Dans le cadre de l’audition devant le juge, l’enfant peut bénéficier d’un avocat.
L’enfant doit alors d’abord s’entretenir en rendez-vous avec l’avocat choisi ou désigné.
L’avocat de l’enfant devra alors déterminer si :

  • une procédure est actuellement en cours ou envisagée par l’un des parents
  • l’enfant souhaite effectivement être entendu
  • l’enfant présente le discernement suffisant c’est-à-dire s’il est capable d’exprimer clairement son avis sans risque de pression de l’un ou l’autre de ses parents

 

Quels sont les critères ?

Il n’y a donc pas de critère d’âge mais plutôt une appréciation de la maturité de l’enfant.

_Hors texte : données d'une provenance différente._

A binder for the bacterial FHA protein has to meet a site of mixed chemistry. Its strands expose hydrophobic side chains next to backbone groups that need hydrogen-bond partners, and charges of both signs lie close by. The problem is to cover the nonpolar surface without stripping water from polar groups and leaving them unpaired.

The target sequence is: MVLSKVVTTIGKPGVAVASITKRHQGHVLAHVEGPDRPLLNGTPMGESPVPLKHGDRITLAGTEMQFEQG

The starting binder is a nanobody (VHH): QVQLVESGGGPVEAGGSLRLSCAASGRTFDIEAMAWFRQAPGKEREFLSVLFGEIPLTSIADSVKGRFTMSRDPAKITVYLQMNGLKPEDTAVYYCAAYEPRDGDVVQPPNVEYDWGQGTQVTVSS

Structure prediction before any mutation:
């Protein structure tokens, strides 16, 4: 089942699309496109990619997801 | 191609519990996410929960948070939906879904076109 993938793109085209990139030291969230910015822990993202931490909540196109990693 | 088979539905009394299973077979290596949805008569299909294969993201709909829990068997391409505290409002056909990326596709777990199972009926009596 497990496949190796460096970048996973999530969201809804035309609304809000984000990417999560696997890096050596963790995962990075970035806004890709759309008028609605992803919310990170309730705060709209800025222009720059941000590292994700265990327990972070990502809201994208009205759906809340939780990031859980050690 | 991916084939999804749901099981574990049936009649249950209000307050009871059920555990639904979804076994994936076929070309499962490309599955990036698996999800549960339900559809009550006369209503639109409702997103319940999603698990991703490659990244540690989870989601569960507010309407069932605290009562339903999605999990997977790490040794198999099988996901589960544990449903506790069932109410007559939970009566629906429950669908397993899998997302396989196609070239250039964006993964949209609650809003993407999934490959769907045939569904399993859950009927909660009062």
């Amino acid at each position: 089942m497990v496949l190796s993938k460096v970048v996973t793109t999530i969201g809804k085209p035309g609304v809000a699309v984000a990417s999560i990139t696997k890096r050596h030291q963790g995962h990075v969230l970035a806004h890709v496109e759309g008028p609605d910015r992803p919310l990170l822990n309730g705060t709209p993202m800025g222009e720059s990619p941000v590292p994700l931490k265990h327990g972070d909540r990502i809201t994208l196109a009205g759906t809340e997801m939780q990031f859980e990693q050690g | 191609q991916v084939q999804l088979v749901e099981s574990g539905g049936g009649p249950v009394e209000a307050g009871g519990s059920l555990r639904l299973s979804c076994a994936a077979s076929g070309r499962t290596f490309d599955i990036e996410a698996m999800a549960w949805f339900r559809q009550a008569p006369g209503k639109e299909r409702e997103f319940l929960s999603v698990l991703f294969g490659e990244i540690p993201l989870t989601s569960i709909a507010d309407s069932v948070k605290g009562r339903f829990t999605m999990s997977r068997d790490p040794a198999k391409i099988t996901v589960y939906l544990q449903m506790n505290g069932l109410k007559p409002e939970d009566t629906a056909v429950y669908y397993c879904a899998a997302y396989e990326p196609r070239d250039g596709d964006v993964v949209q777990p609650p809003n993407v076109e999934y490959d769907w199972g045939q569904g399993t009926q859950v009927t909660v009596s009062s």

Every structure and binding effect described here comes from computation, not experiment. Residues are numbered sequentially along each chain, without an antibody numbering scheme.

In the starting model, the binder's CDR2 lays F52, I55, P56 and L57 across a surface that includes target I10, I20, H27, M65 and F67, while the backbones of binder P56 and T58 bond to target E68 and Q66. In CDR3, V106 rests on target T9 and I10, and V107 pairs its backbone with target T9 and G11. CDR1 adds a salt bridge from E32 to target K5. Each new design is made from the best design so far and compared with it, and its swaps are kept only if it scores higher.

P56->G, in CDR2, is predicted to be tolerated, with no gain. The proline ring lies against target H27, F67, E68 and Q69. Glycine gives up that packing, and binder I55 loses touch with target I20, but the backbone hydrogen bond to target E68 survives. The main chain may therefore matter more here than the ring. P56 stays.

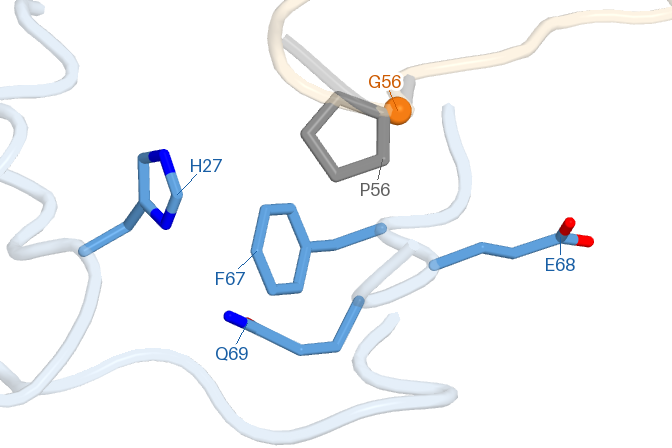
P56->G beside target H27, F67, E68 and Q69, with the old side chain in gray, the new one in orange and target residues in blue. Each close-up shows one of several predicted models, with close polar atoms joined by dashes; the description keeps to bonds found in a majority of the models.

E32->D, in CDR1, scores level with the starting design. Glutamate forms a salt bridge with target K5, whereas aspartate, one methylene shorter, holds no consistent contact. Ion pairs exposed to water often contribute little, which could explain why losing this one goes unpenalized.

À Rouen par exemple, l’audition des enfants de moins de 10 ans est rarement pratiquée.
Si ces conditions sont remplies, alors l’avocat pourra demander dans le cadre de la procédure en cours l’audition de l’enfant.
Une date est fixée afin qu’il soit procédé à l’audition de l’enfant en présence du juge et de son avocat.
Les parents n’assistent pas l’audition.
Un procès-verbal de l’audition de l’enfant est rédigé est transmis aux avocats des parents.
Ce procès-verbal n’est pas transmis aux parents, ce sont leurs avocats qui doivent leur donner connaissance des déclarations de l’enfant.
Le procès-verbal d’audition constitue une pièce dans le dossier.
Le juge prend sa décision après examen de ce procès-verbal mais également des autres pièces du dossier.
Pour fixer le lieu de résidence, le juge prendra en considération l’intérêt de l’enfant.
Ainsi, par exemple, un enfant peut dire vouloir aller vivre chez son père (ou sa mère) parce qu’il peut sortir le soir en semaine et se coucher très tard. Bien évidemment, le juge pourra alors considérer que, pour un enfant suivant une scolarité, il n’est pas de son intérêt d’avoir un tel rythme de vie.

L’audition de l’enfant peut également intervenir dans le cadre d’une enquête sociale ou d’une expertise ou de tout autre mesure d’instruction décidée par le juge.